Industry bodies urge EC to renew vessel sharing regulation to cut emissions & increase efficiency

Authorities & Government
shipping
Illustration/Image by Offshore Energy

Sharing space on vessels contributes to the reduction of transport emissions, increases competitiveness, and improves efficiency to cut costs, top shipping industry bodies told the European Commission, asking for the renewal of the Consortia Block Exemption Regulation (CBER).

Illustration/Image by Offshore Energy

The regulation, which expires in April 2024, is now under review by the European Commission’s  Directorate-General for Competition (DG COMP).

Whilst EU Block Exemption Regulations for consortia have been continuously in place since 1995, the Commission first adopted the CBER in its current form in 2009.  It was adopted for a period of five years and, since then, it has been extended twice following EC’s evaluations, first in 2014 and again in 2020

The World Shipping Council (WSC), the International Chamber of Shipping (ICS), and the Asian Shipowners’ Association (ASA) have given their input to the EC in a joint submission, accompanied by an expert economic report prepared by RBB Economics.

The report shows that port congestion continues to be an issue as a result of the lingering effects of the COVID-19 pandemic together with lockdowns, particularly in Asia, that have a significant impact on port and terminal capacity as well as the shipbuilding activity intended to alleviate capacity constraints.

Vessel sharing is an operational measure that enables carriers to use ships more efficiently whilst continuing to compete on price and other commercial terms. It expands the range of destinations and services available to customers and reduces empty space onboard ships, thus lowering emissions.

“From an operational and environmental perspective, vessel sharing is like public transport and car-pooling schemes: seeking to maximise efficiency and reduce emissions through the shared use of transport assets and infrastructure, significantly reducing emissions per unit of cargo transported,” says Yuichi Sonoda, Secretary General of Asian Shipowners Association.

Keeping the practice in place is of major importance as the sector struggles to navigate COVID-19 -caused disruptions in the intermodal supply chain worldwide.

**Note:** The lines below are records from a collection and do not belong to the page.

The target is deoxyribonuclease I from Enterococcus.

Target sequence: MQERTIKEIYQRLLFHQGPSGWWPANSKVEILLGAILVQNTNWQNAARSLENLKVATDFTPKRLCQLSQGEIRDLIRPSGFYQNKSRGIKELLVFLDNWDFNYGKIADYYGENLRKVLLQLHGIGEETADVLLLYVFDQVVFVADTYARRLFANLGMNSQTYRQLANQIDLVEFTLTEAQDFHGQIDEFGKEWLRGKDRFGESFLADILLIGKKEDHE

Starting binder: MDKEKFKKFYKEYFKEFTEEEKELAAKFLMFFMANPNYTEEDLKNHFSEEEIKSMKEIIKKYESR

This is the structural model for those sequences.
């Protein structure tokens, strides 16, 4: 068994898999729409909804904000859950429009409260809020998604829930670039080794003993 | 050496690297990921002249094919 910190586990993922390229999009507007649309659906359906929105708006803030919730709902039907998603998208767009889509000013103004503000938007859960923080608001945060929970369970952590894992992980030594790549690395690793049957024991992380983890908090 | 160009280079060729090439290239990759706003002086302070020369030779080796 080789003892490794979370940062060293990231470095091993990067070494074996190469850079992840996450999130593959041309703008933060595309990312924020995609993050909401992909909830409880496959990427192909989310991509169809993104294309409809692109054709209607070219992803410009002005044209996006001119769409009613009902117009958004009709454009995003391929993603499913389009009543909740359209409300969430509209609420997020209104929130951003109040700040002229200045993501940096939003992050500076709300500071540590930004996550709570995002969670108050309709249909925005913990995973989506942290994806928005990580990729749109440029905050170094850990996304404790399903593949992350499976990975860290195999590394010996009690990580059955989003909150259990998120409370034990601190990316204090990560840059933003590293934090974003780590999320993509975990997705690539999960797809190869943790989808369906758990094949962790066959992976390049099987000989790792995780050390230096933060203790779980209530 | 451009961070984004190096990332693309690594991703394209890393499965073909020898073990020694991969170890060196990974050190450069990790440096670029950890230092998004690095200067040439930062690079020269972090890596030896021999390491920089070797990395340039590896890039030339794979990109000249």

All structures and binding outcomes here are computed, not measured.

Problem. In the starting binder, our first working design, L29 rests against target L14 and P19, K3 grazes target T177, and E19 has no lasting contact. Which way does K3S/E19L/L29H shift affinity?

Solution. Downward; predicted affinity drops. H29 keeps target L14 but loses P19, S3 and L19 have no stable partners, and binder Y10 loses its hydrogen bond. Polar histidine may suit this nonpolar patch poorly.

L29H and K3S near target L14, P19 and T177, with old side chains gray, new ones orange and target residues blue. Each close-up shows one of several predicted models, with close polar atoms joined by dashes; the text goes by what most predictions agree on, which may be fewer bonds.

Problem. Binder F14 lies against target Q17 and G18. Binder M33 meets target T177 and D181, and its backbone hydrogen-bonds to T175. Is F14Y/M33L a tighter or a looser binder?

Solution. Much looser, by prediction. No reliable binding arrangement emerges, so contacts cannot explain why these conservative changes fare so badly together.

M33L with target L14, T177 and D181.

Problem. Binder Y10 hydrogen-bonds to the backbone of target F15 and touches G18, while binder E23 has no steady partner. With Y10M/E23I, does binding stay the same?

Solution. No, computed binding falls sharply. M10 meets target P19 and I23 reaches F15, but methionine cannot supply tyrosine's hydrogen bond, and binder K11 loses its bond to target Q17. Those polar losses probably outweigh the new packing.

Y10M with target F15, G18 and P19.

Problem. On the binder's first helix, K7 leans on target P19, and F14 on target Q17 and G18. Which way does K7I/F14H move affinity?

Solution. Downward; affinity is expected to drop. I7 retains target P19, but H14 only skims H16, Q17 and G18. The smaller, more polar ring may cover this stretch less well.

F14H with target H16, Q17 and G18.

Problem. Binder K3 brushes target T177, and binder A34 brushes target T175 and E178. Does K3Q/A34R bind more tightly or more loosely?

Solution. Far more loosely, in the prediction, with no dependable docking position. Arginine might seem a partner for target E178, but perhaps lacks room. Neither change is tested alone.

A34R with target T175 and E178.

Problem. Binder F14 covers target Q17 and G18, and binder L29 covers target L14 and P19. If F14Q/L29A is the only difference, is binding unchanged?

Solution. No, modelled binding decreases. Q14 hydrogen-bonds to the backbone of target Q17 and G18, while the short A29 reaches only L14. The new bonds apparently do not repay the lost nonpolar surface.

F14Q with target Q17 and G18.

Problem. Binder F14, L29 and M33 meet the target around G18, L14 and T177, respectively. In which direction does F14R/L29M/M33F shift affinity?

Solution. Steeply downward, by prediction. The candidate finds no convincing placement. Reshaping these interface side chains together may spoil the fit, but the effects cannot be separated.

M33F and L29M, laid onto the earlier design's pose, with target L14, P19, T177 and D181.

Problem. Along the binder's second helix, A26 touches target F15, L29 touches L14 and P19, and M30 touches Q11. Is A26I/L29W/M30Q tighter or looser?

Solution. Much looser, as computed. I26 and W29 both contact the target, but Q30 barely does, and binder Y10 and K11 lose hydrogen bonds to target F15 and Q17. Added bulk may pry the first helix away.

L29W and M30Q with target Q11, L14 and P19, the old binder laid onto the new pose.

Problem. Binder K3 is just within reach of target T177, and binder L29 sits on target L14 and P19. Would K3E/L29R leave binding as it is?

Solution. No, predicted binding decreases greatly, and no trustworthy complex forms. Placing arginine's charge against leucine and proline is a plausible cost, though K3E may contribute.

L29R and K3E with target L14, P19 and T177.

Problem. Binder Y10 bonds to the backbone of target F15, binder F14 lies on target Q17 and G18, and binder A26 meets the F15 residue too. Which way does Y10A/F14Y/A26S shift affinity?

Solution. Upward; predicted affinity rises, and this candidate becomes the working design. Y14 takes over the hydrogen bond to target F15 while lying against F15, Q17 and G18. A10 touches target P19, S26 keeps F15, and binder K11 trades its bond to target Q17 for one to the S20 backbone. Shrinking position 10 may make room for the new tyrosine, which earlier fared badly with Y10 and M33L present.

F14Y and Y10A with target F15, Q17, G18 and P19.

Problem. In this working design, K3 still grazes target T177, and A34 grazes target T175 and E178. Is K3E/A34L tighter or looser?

The sector has been faced with substantial bottlenecks at marine terminals, inland warehouses and distribution centres, and in the truck, rail, and barge systems that connect ports with the hinterland. These landside issues in turn caused back-ups of ships outside of ports, significantly reducing the effective vessel capacity even as ocean carriers deployed every available owned and chartered containership. Reliability suffered and prices increased.

The frustration that shippers have understandably experienced from service delays and increased cost has been channelled towards carriers, their vessel sharing arrangements, and the regulatory tools which facilitate such arrangements, including the CBER. But data shows and regulators concur that the problems were caused by factors outside carriers’ control and not by vessel sharing,” says John Butler, President & CEO of World Shipping Council.

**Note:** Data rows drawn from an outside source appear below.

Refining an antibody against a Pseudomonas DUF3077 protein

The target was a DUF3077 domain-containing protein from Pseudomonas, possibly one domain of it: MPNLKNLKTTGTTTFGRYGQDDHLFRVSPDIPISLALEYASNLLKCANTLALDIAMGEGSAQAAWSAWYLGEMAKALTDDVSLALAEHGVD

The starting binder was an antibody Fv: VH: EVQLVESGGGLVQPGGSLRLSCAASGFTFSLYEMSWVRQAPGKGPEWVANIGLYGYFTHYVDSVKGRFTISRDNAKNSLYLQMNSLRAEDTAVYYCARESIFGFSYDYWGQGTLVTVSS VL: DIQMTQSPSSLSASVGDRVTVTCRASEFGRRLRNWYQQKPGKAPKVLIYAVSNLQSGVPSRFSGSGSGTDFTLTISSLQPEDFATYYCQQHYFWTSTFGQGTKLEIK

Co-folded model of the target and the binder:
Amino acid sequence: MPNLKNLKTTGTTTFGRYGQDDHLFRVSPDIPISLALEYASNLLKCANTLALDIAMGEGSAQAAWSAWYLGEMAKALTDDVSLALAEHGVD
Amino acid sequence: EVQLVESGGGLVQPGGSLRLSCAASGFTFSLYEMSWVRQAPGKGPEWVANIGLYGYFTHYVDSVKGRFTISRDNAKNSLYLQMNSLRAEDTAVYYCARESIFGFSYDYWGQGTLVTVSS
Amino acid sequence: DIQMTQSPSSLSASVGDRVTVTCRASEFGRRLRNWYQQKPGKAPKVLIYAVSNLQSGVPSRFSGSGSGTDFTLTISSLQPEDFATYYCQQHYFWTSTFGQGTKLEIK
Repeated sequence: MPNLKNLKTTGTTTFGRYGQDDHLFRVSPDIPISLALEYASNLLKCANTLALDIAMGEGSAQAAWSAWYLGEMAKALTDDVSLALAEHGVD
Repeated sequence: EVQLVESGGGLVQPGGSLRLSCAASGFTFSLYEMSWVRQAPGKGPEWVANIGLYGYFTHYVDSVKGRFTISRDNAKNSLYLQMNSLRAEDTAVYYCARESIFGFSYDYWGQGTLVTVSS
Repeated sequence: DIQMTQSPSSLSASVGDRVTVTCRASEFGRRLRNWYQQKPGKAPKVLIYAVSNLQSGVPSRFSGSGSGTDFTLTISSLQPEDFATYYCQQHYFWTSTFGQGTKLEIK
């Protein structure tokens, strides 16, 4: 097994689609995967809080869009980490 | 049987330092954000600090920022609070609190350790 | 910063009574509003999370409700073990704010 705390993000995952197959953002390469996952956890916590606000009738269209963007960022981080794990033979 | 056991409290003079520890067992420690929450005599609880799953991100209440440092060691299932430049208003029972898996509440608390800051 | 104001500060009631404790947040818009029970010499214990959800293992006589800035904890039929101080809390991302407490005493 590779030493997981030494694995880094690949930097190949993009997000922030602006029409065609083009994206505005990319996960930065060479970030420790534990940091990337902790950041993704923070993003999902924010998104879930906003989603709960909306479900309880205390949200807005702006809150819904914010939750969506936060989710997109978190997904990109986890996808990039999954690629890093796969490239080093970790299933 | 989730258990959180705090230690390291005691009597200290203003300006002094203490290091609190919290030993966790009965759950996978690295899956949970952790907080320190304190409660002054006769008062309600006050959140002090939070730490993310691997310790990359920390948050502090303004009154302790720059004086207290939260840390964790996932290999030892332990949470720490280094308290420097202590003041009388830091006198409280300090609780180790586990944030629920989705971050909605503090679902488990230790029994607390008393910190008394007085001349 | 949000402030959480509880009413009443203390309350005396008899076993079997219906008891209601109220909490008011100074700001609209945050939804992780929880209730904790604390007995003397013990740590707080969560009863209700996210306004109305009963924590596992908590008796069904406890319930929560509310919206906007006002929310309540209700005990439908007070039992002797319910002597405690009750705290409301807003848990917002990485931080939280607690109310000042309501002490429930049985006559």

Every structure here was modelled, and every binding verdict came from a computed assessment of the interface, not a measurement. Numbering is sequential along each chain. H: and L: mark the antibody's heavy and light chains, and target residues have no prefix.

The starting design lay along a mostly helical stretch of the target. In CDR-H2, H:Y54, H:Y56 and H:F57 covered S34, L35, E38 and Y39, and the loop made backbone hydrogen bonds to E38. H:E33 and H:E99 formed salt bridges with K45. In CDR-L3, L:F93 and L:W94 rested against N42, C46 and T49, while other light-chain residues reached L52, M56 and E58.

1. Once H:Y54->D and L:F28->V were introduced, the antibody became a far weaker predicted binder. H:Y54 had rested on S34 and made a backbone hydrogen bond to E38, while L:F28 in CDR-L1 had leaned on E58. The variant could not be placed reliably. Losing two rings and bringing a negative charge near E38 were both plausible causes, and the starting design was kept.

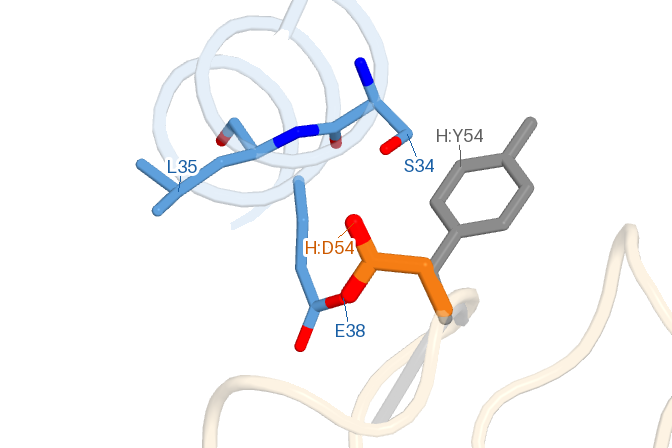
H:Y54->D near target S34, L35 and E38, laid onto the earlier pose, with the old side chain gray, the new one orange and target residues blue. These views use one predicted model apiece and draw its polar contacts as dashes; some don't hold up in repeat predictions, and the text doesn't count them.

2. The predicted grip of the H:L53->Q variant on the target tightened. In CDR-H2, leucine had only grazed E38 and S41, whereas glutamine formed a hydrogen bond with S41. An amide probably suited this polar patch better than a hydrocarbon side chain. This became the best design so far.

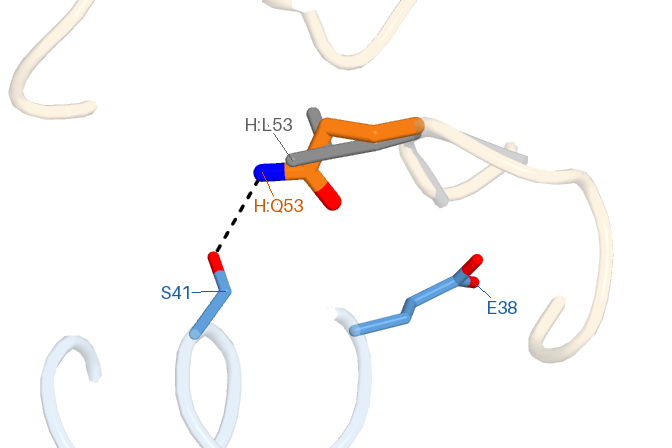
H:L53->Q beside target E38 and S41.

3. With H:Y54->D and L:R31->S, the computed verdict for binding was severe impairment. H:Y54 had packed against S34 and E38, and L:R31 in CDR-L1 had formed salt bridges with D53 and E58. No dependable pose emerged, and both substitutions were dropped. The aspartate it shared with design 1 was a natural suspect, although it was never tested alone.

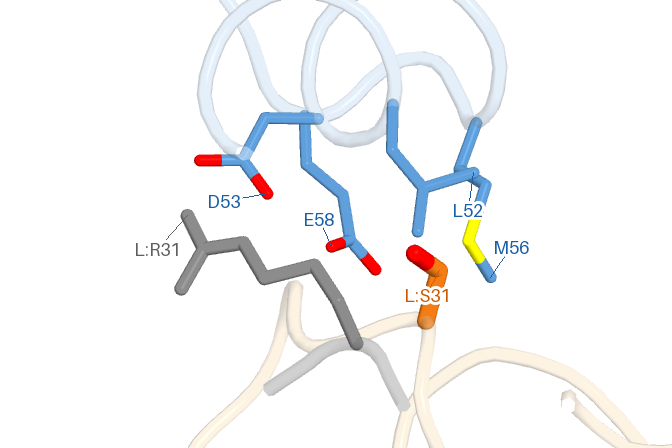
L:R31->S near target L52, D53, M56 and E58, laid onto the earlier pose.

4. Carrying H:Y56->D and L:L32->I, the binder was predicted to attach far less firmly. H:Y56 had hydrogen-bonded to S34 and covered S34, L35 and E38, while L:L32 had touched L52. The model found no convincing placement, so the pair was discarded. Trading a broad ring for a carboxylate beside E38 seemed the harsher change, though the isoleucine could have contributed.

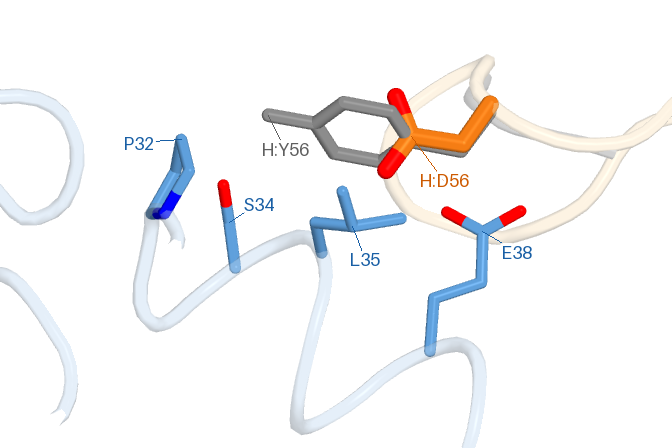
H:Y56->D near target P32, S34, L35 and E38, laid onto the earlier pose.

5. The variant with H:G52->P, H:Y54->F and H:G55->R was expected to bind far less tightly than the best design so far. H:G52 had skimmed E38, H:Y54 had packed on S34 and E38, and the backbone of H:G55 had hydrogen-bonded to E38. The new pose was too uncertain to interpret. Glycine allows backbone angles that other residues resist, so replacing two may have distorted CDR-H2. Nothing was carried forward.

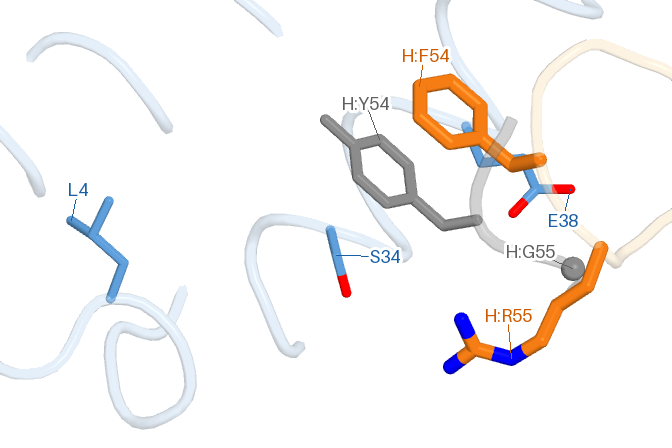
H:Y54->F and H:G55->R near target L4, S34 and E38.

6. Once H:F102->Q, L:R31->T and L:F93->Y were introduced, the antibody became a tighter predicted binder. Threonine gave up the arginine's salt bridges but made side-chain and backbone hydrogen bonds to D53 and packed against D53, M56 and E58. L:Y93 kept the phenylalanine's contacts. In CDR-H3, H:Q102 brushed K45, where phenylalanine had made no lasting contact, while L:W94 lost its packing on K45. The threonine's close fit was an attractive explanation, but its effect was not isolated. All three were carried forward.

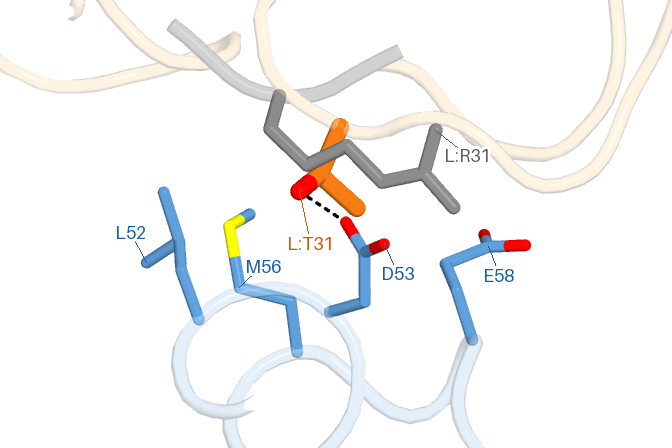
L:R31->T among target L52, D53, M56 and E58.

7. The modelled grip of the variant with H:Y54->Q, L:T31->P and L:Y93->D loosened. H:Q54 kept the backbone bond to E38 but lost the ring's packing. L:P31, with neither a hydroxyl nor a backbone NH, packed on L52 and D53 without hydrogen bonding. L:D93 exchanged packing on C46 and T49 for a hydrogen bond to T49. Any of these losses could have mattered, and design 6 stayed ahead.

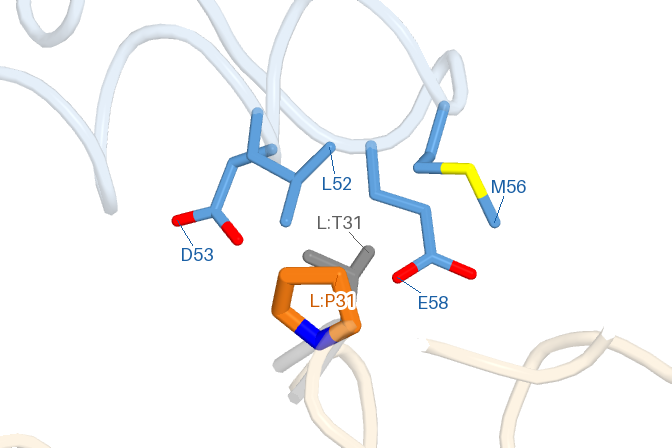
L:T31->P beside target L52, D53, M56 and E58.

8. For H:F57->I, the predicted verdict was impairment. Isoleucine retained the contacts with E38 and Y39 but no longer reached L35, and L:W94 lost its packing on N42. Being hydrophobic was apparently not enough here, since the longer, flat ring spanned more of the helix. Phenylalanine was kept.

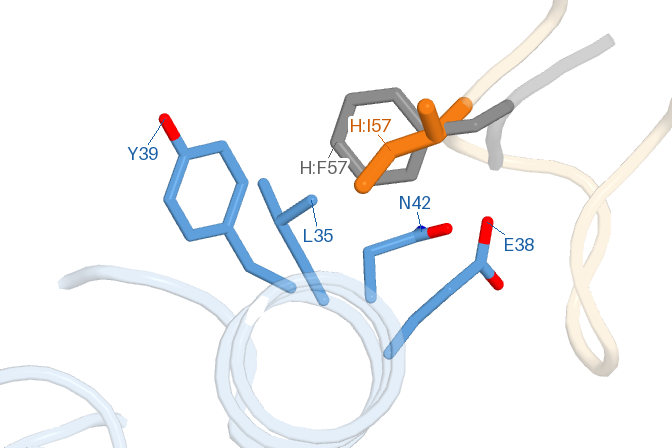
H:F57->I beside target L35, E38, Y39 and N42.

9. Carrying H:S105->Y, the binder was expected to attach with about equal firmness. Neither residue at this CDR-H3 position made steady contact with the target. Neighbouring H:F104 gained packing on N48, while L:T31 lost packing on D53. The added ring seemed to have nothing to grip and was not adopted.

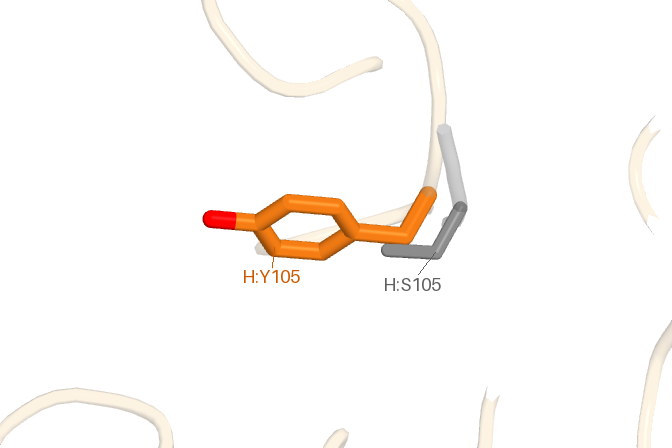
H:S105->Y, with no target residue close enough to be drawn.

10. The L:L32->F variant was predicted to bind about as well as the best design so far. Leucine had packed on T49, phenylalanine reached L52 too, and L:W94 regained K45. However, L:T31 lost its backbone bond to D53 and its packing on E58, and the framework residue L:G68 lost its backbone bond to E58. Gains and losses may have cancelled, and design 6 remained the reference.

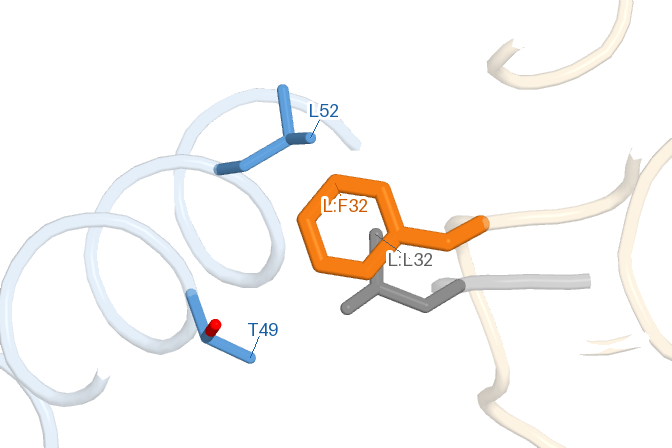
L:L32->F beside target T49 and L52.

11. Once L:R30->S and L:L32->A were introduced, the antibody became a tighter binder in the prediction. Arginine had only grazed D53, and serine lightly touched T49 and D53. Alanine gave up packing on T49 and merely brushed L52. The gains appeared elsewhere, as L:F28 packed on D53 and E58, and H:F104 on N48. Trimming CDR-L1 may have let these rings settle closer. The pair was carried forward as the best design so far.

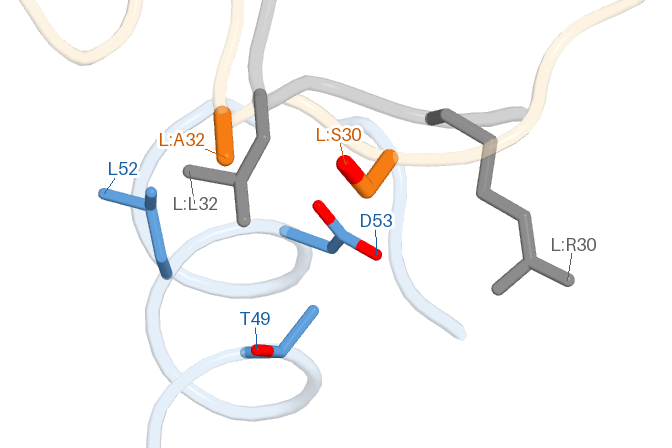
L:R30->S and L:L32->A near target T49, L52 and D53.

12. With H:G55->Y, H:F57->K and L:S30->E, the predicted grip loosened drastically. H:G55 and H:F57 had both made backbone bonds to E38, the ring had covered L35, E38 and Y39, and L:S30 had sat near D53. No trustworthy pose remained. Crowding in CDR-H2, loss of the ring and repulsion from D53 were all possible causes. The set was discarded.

“Vessel sharing is a tool that has been recognized by regulators around the world as providing a foundation for the reliable movement of international trade. As we come out of the pandemic and markets normalize, we need common and predictable regulations across the globe in order to help transportation and trade networks to stabilize,” says Guy Platten, Secretary General of the International Chamber of Shipping.

The shipping organizations insist that CBER is an essential regulatory tool that yields ‘significant benefits to the EU, with no downside from a competition or consumer welfare perspective.’

As a result, they have asked the European Commission to uphold the CBER, to ensure ‘continued efficient and competitive ocean transport for European shippers and consumers, while meeting climate goals.’